Taking action: So, you put an anti-modification and anti-waiver clause into your contract that states “this contract may be modified or amended only by a written document signed by the parties.”

The dispute: A few years later, you end up in a contract dispute with the other party, who claims that the requirements for performance under the contract have been changed by one of your managers in a way different than what the contract called for. You pull out your contract, see the anti-modification and anti-waiver provision which states that the terms cannot be modified except by a signed writing, and feel reassured that the other party does not have a legal leg to stand on. You feel certain that you are protected against the assertion that the terms of the contract have changed despite the actions of your manager. Are you in fact protected?  Maybe not.

Why could I not be protected? For several years, Michigan courts have found that such an anti-modification and anti-waiver clause, by itself, does not always protect against oral modifications of the agreement. In Quality Products & Concepts Co. v. Nagel Precision, Inc., 469 Mich 362; 666 NW2d 251 (2003), the Michigan Supreme Court held that parties to a contract are free to mutually waive or modify their contract notwithstanding an existing anti-modification and anti-waiver clause, based on the principle that parties should have the freedom to contract.

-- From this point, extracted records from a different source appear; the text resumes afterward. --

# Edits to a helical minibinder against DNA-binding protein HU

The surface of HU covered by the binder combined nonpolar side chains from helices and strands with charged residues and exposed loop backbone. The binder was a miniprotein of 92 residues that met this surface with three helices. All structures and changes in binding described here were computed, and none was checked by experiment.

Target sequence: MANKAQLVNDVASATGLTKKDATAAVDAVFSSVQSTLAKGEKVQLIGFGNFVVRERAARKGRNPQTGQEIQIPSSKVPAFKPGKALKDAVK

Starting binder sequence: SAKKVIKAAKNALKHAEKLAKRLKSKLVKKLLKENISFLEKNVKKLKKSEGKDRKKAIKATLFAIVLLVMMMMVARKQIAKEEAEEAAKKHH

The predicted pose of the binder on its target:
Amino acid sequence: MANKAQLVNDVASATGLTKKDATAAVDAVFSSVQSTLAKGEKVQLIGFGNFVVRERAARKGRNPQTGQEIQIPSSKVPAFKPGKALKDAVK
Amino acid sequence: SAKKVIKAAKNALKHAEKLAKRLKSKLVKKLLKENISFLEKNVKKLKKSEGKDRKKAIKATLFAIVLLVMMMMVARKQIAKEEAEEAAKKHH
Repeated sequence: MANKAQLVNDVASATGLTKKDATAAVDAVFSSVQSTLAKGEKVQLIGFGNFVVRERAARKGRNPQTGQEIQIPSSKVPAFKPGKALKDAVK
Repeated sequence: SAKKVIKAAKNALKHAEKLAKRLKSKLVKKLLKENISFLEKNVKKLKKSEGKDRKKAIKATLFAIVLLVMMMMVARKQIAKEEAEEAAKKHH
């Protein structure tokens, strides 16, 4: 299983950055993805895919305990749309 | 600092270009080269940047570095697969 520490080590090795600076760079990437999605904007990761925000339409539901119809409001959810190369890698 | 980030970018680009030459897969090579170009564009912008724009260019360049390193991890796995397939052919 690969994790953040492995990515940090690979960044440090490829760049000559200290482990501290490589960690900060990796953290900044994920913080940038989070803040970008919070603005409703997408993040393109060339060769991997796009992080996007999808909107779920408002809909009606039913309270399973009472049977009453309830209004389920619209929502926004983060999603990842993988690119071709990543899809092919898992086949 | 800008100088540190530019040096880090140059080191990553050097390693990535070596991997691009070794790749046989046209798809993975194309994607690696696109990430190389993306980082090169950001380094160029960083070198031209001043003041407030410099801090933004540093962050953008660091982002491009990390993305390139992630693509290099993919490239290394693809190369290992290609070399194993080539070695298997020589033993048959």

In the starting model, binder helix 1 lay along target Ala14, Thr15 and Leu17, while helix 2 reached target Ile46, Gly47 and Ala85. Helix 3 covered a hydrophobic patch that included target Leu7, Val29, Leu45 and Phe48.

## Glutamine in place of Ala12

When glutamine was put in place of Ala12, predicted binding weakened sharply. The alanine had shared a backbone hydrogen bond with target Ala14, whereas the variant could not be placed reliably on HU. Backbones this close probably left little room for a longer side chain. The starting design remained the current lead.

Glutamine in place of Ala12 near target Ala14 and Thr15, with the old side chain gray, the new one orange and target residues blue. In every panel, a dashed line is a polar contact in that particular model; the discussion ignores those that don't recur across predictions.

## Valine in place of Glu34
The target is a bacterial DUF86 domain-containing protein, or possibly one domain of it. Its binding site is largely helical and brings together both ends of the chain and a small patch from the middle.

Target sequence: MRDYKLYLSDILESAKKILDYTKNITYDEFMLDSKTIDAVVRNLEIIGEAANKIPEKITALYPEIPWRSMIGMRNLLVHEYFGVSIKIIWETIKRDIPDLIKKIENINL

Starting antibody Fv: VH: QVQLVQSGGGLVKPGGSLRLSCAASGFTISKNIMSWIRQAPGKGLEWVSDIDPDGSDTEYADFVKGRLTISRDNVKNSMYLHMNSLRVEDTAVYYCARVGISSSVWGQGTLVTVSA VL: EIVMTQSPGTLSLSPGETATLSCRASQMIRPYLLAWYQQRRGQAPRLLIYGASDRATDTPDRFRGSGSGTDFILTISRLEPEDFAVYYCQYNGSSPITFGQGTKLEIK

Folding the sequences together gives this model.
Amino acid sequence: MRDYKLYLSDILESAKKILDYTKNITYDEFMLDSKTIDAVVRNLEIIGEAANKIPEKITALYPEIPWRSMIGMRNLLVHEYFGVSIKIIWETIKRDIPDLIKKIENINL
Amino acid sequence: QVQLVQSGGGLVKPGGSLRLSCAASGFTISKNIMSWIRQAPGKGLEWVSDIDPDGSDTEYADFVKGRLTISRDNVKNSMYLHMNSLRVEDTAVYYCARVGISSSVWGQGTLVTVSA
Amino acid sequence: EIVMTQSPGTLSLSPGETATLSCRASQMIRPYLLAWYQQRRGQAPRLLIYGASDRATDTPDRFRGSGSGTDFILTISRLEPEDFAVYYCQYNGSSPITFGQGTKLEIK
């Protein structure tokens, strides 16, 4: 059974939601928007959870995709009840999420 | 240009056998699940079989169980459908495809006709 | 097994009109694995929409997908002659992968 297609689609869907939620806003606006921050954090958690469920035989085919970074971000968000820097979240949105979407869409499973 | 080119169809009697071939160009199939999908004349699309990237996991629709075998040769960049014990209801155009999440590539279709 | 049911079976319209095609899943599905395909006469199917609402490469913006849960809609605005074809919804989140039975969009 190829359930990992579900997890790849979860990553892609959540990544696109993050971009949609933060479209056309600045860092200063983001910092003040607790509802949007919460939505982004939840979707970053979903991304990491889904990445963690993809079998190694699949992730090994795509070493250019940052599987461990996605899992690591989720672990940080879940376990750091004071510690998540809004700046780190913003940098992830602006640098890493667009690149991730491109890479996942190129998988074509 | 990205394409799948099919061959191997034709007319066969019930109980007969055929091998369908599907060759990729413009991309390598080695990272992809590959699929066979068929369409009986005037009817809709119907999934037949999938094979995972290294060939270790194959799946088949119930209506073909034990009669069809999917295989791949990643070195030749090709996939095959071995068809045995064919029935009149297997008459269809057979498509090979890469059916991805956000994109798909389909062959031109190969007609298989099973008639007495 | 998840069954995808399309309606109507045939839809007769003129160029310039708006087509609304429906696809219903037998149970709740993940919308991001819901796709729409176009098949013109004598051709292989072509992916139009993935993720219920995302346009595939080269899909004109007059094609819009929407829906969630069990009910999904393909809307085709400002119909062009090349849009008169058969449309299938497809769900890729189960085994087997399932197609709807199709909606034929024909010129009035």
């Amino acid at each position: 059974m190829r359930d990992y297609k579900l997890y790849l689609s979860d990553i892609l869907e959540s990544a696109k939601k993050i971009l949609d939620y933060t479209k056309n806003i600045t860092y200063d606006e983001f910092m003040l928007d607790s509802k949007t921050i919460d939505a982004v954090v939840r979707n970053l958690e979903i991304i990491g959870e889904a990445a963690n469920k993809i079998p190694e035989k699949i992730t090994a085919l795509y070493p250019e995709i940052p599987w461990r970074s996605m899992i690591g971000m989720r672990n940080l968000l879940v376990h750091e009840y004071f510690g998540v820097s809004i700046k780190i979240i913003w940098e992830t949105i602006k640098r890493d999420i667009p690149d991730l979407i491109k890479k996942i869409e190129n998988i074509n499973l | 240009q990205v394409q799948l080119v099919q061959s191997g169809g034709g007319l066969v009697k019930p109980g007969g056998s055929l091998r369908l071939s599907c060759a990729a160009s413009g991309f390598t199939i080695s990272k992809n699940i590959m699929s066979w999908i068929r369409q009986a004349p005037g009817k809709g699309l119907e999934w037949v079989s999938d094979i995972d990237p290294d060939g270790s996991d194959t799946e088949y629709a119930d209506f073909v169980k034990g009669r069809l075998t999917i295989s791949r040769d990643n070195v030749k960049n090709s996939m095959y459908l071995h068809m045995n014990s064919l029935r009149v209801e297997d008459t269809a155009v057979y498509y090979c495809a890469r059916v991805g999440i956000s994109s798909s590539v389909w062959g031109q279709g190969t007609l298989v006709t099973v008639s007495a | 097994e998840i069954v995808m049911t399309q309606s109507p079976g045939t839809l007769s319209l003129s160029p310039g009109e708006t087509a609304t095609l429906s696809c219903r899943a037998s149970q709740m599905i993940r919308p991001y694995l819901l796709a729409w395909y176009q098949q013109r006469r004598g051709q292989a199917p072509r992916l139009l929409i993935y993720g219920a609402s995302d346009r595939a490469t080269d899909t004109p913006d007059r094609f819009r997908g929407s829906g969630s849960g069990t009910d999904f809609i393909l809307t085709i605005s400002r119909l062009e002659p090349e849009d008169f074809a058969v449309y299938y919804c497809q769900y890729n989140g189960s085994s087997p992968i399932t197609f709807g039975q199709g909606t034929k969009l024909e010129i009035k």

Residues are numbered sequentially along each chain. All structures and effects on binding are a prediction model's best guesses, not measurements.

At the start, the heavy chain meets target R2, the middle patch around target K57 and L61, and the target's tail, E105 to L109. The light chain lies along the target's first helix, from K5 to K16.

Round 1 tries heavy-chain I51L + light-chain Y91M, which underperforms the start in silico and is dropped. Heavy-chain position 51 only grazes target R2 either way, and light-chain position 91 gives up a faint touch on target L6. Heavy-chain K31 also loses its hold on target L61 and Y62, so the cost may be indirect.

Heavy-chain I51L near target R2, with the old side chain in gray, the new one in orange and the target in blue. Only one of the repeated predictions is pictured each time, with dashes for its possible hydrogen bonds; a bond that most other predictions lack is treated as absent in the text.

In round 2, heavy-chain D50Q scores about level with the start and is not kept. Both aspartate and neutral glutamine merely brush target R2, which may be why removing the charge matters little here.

However, the Court in Quality Products made it clear that before any waiver or modification could be found to exist under such circumstances, there must be clear and convincing evidence of a mutual intent and agreement (even if oral) to waive the anti-modification provision itself, in addition to the substantive provisions of the contract that the one party claims has been modified. The Court elaborated that such clear and convincing evidence of an intent to waive the anti-modification clause is not ordinarily found by a course of conduct alone (i.e. conduct that is inconsistent with the terms of the contract), but also generally requires evidence of a subsequent oral agreement to such waiver.

How do I make sure I’m protected? How does one strengthen the anti-modification protections in a contract so that an offhand verbal statement by an employee does not result in a modification of the carefully crafted legal rights and obligations in the written agreement? The answer is to limit the number of persons having authority to modify the contract.

While the mere existence of a written anti-modification clause, standing alone, may not be able to completely prevent the oral amendment of a contract, one may supplement such a clause by selectively granting authority to authorize a modification to only a specific individual or officer-holder.  A clause in a contract that provides “any modifications must be approved by the president of the company,” for example, will render ineffective and unenforceable the alleged contract modification based on a verbal statement by someone else in the company. When the parties make it clear that only a specific individual has the authority to change contract terms, statements by others without such power clearly may not be relied upon. In such circumstances, Michigan courts have rejected claims of alleged contract modification when such contract modification was not approved by the person with the sole authority to make the change.  See, for example, Pepperman v Auto Club of Michigan Ins Group, 181 Mich App 519; 450 NW2d 66 (1989).